Looking down, I see the green-eyed Smith has taken a seat in a plastic chair next to me. I didn’t even hear him approaching.

I shrug and take a seat next to him, staring intensely at the wall. “Yeah. I think so.” I should tell him just what a fucking great man his father . . .
our
father really is . . .

Holy shit.

This strange little specimen of a kid is my fucking brother. I absolutely can’t wrap my head around it. I look over at Smith, which he takes as a cue to continue his line of questioning.

“Kimberly said that he’s in trouble, but he can pay his way out of it. What does that mean?”

I can’t stop the scoff that comes from my mouth at his intrusive eavesdropping and thorough questioning. “I’m sure that’s the case,” I mumble. “She just means that he will be out of trouble soon. Why don’t you go sit with Kimberly and Tessa?” My chest burns at the sound of her name as it comes from my mouth.

He looks over in the direction of their voices, then assess me sagely. “They’re mad at you. Especially Kimberly, but she’s more mad at my dad, so you should be okay.”

“You’ll learn that women are always mad.”

He nods. “Unless they die. Like my mom did.”

My mouth falls open and I look at his face. “You shouldn’t say shit like that. People will find it . . . odd.”

He shrugs his shoulders as if to say that people already find him odd. Which is true, I suppose.

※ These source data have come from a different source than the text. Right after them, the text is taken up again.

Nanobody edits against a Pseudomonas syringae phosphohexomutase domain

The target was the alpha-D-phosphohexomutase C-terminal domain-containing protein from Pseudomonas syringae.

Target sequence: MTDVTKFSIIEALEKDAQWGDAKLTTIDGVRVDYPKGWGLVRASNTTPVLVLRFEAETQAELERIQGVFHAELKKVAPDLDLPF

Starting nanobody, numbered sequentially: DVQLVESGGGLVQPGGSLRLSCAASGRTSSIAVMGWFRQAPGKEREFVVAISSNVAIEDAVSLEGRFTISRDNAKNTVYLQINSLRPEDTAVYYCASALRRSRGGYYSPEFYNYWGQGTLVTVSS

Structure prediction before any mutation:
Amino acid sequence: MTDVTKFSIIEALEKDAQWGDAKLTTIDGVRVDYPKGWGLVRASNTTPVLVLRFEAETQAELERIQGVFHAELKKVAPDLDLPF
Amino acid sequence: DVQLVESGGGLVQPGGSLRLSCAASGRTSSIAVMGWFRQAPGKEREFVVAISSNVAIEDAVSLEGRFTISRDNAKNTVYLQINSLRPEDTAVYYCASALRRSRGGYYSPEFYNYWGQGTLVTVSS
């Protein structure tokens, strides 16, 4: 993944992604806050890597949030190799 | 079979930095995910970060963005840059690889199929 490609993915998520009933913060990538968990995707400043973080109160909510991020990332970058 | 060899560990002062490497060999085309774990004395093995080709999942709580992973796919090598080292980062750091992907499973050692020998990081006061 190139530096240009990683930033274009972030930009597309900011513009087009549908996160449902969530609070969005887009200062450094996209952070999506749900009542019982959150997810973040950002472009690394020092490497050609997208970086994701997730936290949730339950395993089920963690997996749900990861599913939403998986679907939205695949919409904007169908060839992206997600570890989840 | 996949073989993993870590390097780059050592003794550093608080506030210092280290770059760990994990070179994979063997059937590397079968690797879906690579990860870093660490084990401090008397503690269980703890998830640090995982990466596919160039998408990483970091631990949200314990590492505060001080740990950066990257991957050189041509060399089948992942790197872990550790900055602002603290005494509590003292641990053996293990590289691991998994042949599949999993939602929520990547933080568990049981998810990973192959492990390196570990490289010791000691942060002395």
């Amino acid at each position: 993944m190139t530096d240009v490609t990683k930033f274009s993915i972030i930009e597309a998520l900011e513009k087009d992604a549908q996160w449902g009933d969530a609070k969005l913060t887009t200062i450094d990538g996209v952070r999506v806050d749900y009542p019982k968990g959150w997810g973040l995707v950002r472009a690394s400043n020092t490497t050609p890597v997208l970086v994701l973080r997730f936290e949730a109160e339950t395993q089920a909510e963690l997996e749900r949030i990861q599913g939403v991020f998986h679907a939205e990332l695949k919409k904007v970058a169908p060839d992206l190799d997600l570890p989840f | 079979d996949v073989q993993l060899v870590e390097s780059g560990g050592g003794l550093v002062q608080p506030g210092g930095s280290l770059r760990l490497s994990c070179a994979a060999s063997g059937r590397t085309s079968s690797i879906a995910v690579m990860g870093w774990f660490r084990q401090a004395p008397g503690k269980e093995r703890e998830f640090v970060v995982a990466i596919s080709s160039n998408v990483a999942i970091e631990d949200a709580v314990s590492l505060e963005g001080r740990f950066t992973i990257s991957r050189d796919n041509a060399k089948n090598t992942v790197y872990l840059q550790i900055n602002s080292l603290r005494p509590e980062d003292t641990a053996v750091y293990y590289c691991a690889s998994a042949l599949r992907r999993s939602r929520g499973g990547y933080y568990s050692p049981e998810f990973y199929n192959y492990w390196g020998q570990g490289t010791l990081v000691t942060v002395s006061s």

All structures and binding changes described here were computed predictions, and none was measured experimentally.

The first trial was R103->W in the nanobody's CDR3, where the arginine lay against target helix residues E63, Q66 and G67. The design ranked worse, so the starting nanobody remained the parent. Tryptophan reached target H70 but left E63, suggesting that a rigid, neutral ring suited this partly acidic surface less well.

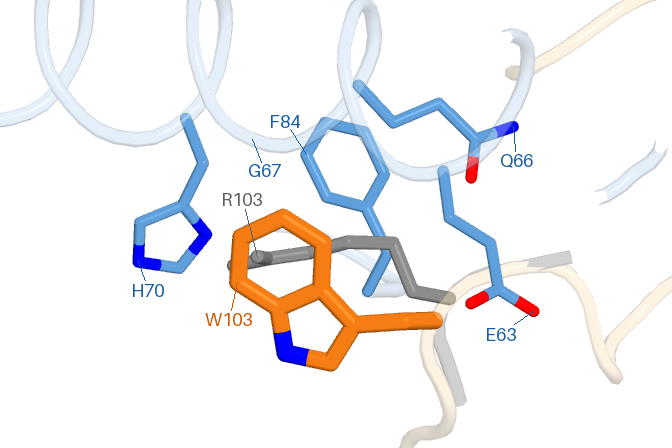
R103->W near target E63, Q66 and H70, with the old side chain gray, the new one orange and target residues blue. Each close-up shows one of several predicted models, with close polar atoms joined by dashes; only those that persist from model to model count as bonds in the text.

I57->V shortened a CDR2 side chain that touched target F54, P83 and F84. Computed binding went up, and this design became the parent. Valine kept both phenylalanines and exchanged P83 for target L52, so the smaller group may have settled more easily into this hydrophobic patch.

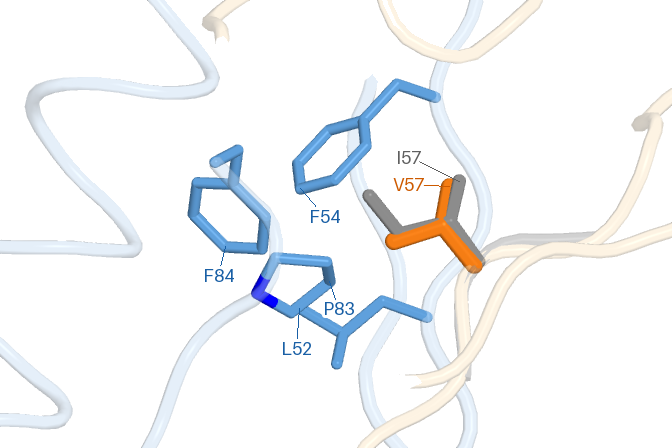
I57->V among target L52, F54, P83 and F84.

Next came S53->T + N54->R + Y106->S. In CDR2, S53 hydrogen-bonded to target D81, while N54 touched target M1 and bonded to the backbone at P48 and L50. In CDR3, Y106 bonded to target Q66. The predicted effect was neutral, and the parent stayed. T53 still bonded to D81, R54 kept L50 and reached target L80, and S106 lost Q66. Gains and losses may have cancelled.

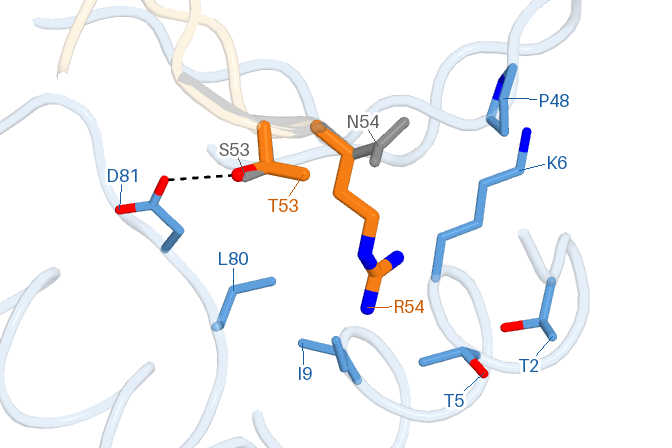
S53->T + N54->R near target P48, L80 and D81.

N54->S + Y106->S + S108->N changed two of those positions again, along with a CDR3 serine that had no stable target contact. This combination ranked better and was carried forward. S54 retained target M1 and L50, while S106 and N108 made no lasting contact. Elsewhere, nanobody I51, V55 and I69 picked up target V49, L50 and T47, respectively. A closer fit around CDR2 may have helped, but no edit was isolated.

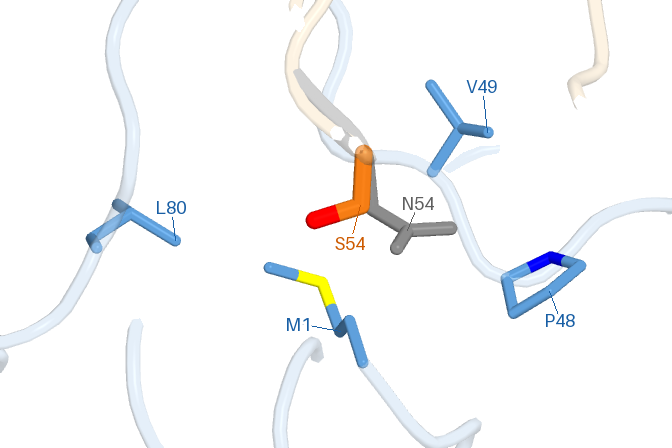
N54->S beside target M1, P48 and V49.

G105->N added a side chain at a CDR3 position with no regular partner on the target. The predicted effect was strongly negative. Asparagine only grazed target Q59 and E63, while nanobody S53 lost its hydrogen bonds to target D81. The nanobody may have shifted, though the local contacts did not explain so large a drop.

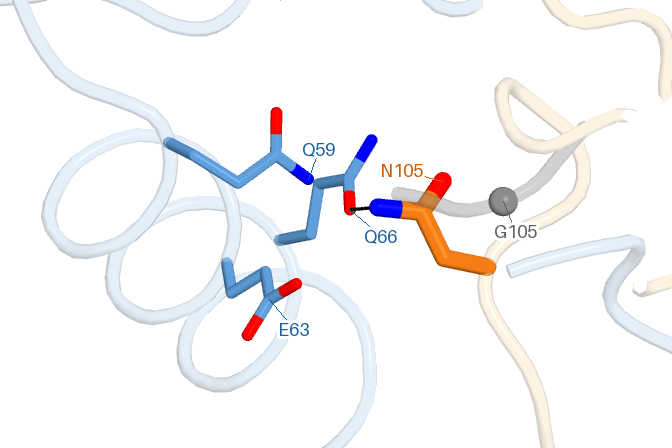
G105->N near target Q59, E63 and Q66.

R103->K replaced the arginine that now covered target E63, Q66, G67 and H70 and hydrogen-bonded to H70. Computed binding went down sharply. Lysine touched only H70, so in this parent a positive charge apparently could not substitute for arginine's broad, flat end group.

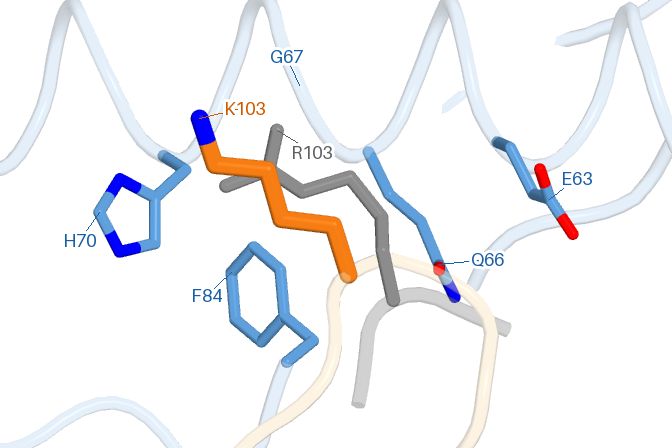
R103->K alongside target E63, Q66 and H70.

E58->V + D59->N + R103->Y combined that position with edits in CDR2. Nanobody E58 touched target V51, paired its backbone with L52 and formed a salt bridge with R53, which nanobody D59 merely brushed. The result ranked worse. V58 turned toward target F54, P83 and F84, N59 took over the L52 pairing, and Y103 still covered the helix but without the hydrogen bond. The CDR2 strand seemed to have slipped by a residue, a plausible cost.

“My dad is nice. He’s not bad.”

“Okay?” I stare down at table to avoid looking into those green eyes.

“He takes me a lot of places and says nice things to me.” Smith places a piece of a toy train on the table. What is with this boy and trains?

“And . . .” I say, swallowing the feelings that come with his words.
Why is he rambling about this now?

“He will take you places, too, and tell you nice things.”

I look over at him. “And why would I want that?” I ask, but his green eyes tell me that he knows much more than I assumed.

Smith tilts his head and swallows a little swallow, watching me. It’s both the most scientifically detached and the most vulnerably childlike I have ever seen the little oddball. “You don’t want me to be your brother, do you?”

Damn it.
I desperately search for Tessa, hoping that she will come save me. She would know exactly what to say.

I look at him, trying to appear calm, but certain I’m failing. “I never said that.”

“You don’t like my dad.”

Right then, Tessa and Kimberly enter, saving me from having to answer him, thank God.

“Are you okay, honey?” Kimberly asks him, ruffling his hair slightly.

Smith doesn’t speak. He merely nods once, adjusts his hair, and takes his train car with him into the other room.

chapter
nine
TESSA

J
ust use the shower here—you look like hell, girl,” Kimberly says in a kind voice despite the unflattering words.

Hardin is still sitting at the table, a cup of coffee between his large hands. He has barely looked at me since I walked into the kitchen to find him talking to Smith. The idea of the two of them spending time together as brothers warms my heart.